I don’t think anyone in Australia could have missed the six-year case of the 37-year-old unidentified lady who sued the government – her employer – for compensation due to an injury to her nose and other assorted facial parts while away on business in 2007.
This was no regular injury. Her nose did not get damaged while lifting boxes while on duty at a trade show.
Her nose did not get damaged because she tripped on her way between meetings.
Her nose was injured while having sex.
Apparently it had something to do with swinging from a light fixture.
In 2012, Justice John Nicholas of the Federal Court ruled in her favour that the injuries were indeed suffered in the course of her employment. The Court ruled that she should be compensated for physical and psychological damage – that her employer is financially responsible for what happened?
OK, that means that having sex was part of her job description, right? Uh, no.
But she was told to have sex on the job, right? I mean, she didn’t undertake sex of her own free will, on her own time, for her own benefit, right? Uh, well, actually, she did.
Ah, but the motel room was booked through the government, and the customary “Please refrain from swinging on the light fixtures” label had not been applied to the light fixture from which she or her partner swung, right? That must be the grounds on which she sued, that she could not possibly have known that the light fixtures were not placed there for her to swing on?
That must have been one very clever lawyer to get a ruling in her favour. Justice Nicholas ruled that what she was doing was a moot point. The ruling was based on the fact that the injury occurred during an “interval or interlude” of her overall employment schedule. He said:
“If the applicant had been injured while playing a game of cards in her motel room she would be entitled to compensation.”.
ComCare, the government’s workplace safety body, had rejected her compensation claim, saying that this particular sexual activity “was not an ordinary incident of an overnight stay like showering, sleeping or eating”. Just like playing cards! Comcare’s lawyer noted that this was “a frolic of her own”.
If that ruling had stood, the implication would be that the employer is responsible for everything an employee does while away on a business trip, even while off duty. Yes, sex injuries would count. Yes, card injuries would count. Yes, food poisoning would count. Yes, dying in your sleep would count.
What could the employer do to protect itself?
Don’t let the employee go off-duty. If the employer is responsible for the safety of the employee at all times, there is no off-duty, legally speaking. That will cost more in employee wages, but the employer will save money on hotels that are no longer needed.
Employees would no longer be allowed to eat what they wished. Only employer-sanctioned food by employer-paid cooks would be allowed. Beef and broccoli soup again!
Bathroom breaks? Please sign this waver. The approved bathroom that we have inspected to ensure that we are not liable for any injuries related to activities undertaken in the bathroom, is on the third floor of the east wing. Please note that in this waver, you have indemnified the company against all injuries that could be caused should you choose to swing from bathroom light fixtures, which is strictly prohibited by company regulation 334c29-xtd.
Oh, and if you plan to have sex in the bathroom, please also complete the following waver that you will engage in safe sex.

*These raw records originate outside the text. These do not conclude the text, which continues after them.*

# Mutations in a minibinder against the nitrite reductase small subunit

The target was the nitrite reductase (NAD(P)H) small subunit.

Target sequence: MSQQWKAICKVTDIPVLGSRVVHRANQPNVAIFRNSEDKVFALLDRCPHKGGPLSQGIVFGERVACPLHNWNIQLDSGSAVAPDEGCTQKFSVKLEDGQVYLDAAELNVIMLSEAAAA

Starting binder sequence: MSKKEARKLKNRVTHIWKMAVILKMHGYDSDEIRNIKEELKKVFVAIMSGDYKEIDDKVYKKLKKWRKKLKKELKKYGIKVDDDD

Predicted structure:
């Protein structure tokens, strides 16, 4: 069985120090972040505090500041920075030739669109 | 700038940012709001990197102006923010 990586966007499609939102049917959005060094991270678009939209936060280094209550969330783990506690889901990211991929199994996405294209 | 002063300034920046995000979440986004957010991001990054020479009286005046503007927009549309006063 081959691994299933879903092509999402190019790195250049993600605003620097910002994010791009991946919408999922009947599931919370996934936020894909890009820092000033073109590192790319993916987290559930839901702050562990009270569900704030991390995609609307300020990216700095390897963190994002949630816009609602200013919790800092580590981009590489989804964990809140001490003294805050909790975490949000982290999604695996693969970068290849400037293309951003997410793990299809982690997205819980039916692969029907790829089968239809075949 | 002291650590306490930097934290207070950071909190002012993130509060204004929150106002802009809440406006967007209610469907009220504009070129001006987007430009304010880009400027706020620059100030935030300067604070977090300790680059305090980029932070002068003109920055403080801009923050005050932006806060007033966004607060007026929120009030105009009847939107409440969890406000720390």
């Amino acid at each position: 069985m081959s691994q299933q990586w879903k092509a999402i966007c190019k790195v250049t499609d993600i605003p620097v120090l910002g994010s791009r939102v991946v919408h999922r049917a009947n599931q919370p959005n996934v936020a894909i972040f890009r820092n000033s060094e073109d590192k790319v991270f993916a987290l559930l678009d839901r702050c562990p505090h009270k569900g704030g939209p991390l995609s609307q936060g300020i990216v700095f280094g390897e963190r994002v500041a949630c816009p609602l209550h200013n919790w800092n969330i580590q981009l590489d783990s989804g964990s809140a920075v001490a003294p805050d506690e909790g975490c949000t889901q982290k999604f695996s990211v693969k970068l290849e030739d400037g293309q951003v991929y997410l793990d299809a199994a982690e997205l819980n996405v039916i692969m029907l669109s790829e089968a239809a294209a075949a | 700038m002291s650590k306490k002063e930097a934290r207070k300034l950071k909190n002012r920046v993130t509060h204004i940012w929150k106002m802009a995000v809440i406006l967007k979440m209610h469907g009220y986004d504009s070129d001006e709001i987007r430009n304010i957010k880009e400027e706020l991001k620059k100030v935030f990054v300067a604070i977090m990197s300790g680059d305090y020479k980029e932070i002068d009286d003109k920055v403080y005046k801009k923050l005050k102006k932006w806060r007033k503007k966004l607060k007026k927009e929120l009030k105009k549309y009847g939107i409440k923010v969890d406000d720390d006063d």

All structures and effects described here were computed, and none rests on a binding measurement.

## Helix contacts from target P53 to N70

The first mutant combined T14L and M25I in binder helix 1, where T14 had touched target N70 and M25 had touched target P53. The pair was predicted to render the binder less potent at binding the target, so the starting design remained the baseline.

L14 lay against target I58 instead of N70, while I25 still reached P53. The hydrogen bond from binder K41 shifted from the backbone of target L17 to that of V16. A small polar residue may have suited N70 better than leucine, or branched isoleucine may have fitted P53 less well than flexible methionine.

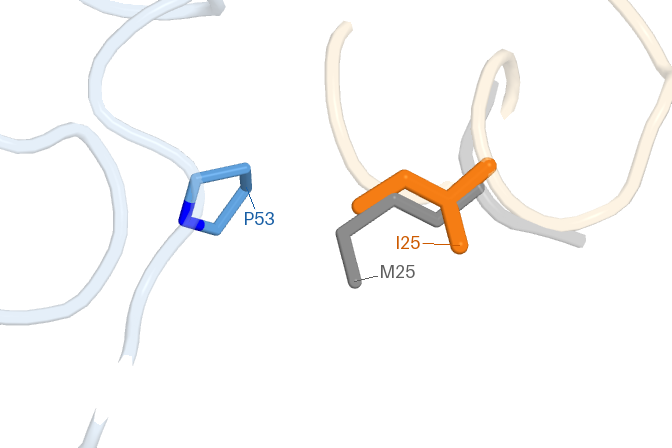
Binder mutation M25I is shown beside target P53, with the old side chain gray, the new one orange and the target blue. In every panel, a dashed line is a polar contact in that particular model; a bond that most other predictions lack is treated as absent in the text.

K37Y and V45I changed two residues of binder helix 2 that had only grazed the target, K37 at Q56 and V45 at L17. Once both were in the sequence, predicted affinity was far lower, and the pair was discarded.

It includes all the usual clauses about condoms and light fixtures.
Fortunately the Australian High Court struck down the ruling in 2013, which basically would have been a free-for-all that might just have ended business travel in Australia forever. The High Court ruled that the injury was not the result of “inducement or encouragement” by the employer, and therefore she alone was responsible for swinging from the light fixtures.
More specifically, here is what the Court had to say:
“When the circumstances of an injury involve the employee engaging in an activity at the time of the injury, the relevant question is: did the employer induce or encourage the employee to engage in that activity?”
This high profile case caught the public’s attention party because it was so outlandish, and partly because newspapers were allowed to print the word “sex” on their front pages without being accused of impropriety.
But there are many other cases, usually quite low-profile, where people seek legitimate workers compensation. Companies like NSW have seen more than their share of employees who get injured while actually on duty, in the course of following exactly the instructions they are given from their employer. This is when you do really deserve compensation. Employer says, “Stick your head in a lion’s mouth.” You stick your head in, as you are told. You deserve to be compensated for the full price required to purchase a replacement head.
An injury is no fun, no matter where it happens. And if your employer is actually responsible for the injury, it is also responsible for the related costs. On the other hand, best to avoid sex on light fixtures, along balcony railings or in the lion’s cage at the zoo. Because your employer won’t pay to fix the damage.